Would you count the lines in the material below that include the string "also"? Only the number is needed.

Source records:
※

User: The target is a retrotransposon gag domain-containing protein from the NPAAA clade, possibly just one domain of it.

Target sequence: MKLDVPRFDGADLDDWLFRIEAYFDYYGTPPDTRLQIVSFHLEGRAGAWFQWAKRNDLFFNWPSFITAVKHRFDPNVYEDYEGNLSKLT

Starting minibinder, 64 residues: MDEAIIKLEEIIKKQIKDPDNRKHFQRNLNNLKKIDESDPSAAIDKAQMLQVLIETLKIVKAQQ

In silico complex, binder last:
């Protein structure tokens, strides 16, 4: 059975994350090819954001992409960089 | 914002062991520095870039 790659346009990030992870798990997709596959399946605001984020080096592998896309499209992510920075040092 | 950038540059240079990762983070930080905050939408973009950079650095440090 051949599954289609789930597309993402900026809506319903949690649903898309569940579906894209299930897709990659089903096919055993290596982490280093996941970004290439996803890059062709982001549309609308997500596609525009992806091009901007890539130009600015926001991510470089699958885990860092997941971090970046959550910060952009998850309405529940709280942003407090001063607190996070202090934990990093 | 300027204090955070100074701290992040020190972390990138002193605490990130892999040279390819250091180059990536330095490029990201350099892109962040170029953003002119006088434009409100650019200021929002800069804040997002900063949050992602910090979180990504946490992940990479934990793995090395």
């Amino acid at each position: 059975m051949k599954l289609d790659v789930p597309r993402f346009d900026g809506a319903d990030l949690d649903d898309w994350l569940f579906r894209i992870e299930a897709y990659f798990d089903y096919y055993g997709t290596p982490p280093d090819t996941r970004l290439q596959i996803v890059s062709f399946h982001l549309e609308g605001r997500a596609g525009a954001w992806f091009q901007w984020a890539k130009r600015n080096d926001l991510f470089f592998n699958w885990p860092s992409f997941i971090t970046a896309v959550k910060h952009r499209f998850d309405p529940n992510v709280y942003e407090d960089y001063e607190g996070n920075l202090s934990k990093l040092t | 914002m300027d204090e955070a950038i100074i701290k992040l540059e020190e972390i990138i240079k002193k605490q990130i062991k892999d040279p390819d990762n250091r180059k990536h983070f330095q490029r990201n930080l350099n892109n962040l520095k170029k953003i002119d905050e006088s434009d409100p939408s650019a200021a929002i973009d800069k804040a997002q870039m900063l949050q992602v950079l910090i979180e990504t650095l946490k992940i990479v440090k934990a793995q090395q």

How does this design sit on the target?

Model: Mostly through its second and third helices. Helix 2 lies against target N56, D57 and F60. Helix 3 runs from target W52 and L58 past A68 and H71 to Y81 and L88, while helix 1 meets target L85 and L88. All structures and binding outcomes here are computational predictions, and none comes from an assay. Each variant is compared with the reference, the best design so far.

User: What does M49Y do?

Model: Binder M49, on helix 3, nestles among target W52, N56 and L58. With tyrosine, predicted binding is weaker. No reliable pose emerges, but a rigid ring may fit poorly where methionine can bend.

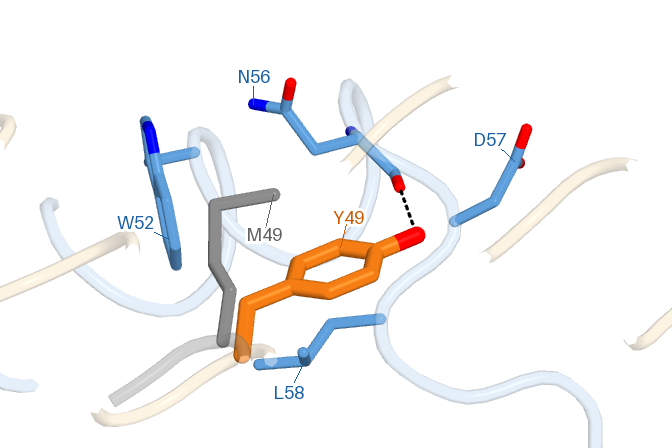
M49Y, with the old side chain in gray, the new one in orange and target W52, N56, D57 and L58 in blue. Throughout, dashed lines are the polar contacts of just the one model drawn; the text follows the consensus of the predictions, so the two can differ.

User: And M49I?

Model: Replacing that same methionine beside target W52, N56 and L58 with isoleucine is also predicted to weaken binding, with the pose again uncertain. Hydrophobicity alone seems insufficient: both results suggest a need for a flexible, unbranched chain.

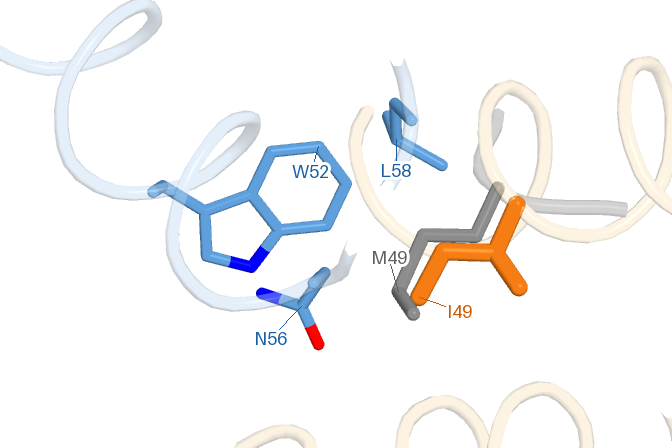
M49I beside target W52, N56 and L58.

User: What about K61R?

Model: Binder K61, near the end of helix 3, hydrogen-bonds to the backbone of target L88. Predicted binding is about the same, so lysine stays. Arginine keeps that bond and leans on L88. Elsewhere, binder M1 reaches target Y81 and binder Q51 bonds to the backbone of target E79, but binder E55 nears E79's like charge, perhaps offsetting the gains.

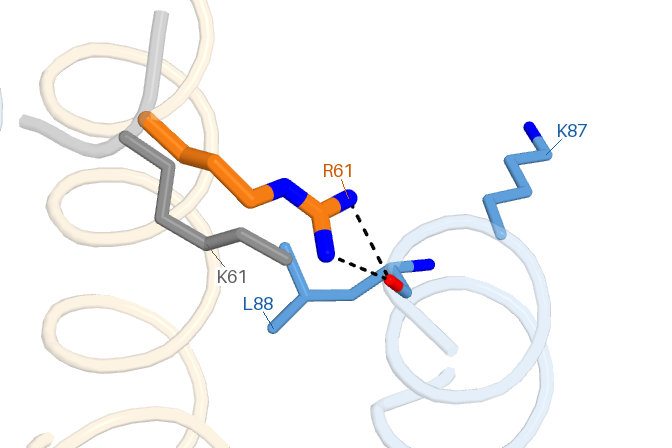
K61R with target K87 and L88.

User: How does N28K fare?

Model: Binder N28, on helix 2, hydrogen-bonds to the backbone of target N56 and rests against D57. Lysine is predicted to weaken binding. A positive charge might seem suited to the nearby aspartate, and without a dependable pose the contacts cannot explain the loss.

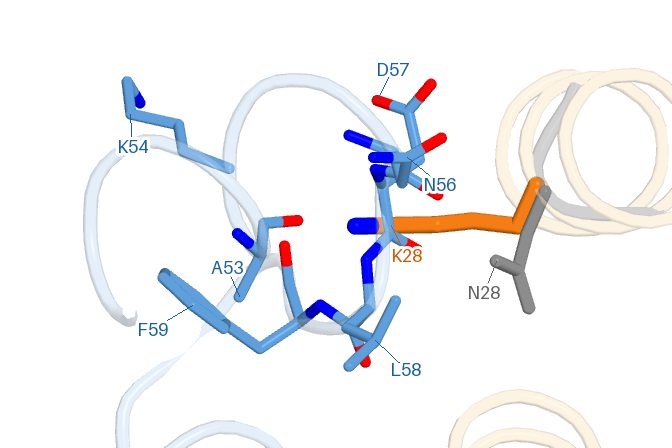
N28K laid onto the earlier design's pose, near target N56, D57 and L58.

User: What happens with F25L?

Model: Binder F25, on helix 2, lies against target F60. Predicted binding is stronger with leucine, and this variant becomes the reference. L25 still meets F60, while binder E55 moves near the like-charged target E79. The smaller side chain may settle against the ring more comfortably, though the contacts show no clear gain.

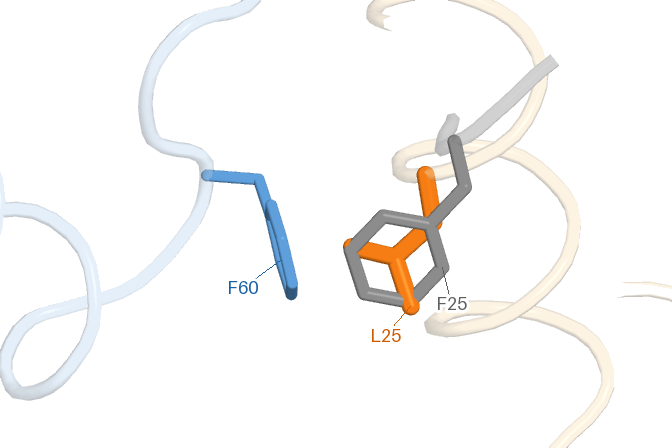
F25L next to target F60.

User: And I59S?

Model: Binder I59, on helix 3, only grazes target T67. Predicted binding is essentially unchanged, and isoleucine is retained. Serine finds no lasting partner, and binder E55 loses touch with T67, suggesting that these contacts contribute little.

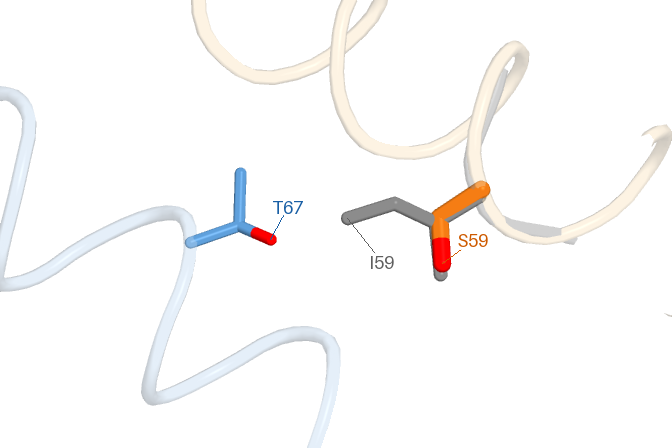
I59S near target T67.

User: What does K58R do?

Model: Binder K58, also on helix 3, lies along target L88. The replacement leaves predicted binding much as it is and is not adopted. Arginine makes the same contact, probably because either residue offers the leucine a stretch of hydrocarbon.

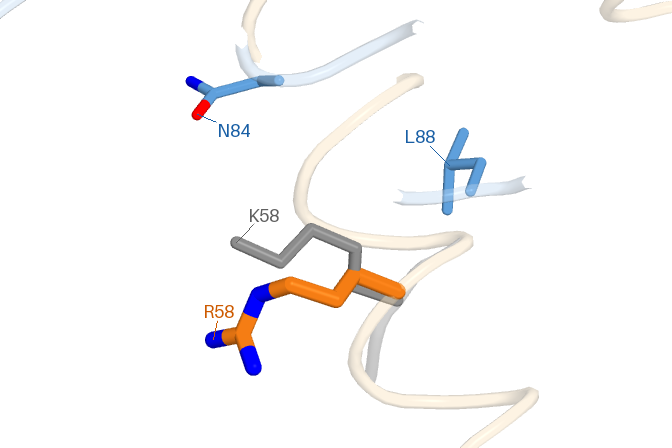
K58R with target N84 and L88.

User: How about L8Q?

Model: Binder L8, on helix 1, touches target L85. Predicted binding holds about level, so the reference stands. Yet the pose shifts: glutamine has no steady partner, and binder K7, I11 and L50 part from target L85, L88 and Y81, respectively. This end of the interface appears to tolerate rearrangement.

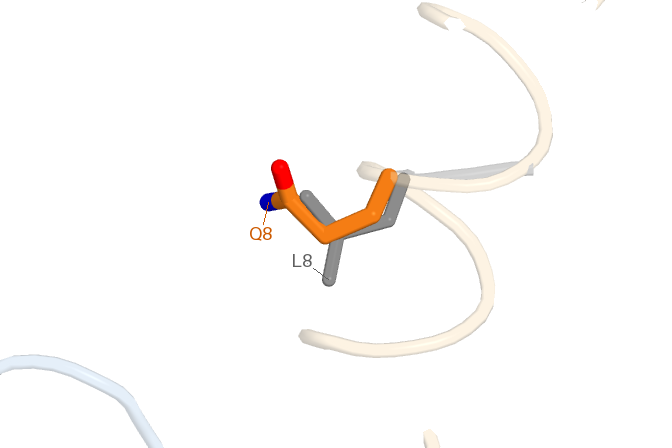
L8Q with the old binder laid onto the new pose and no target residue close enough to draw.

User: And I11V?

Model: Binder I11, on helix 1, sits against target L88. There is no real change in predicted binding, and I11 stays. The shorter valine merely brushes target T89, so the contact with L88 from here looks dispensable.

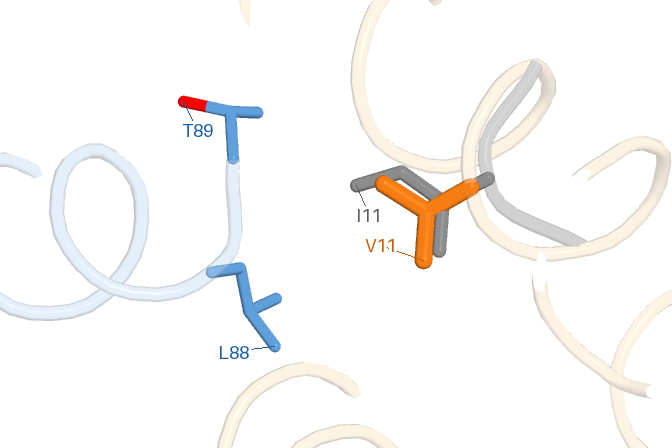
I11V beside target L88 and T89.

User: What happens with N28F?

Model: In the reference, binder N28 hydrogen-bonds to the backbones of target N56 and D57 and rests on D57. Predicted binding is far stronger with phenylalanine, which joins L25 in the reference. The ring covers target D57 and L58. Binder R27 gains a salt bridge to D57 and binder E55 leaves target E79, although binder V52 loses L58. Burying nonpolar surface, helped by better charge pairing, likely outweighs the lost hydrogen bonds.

※

Response to this task:
2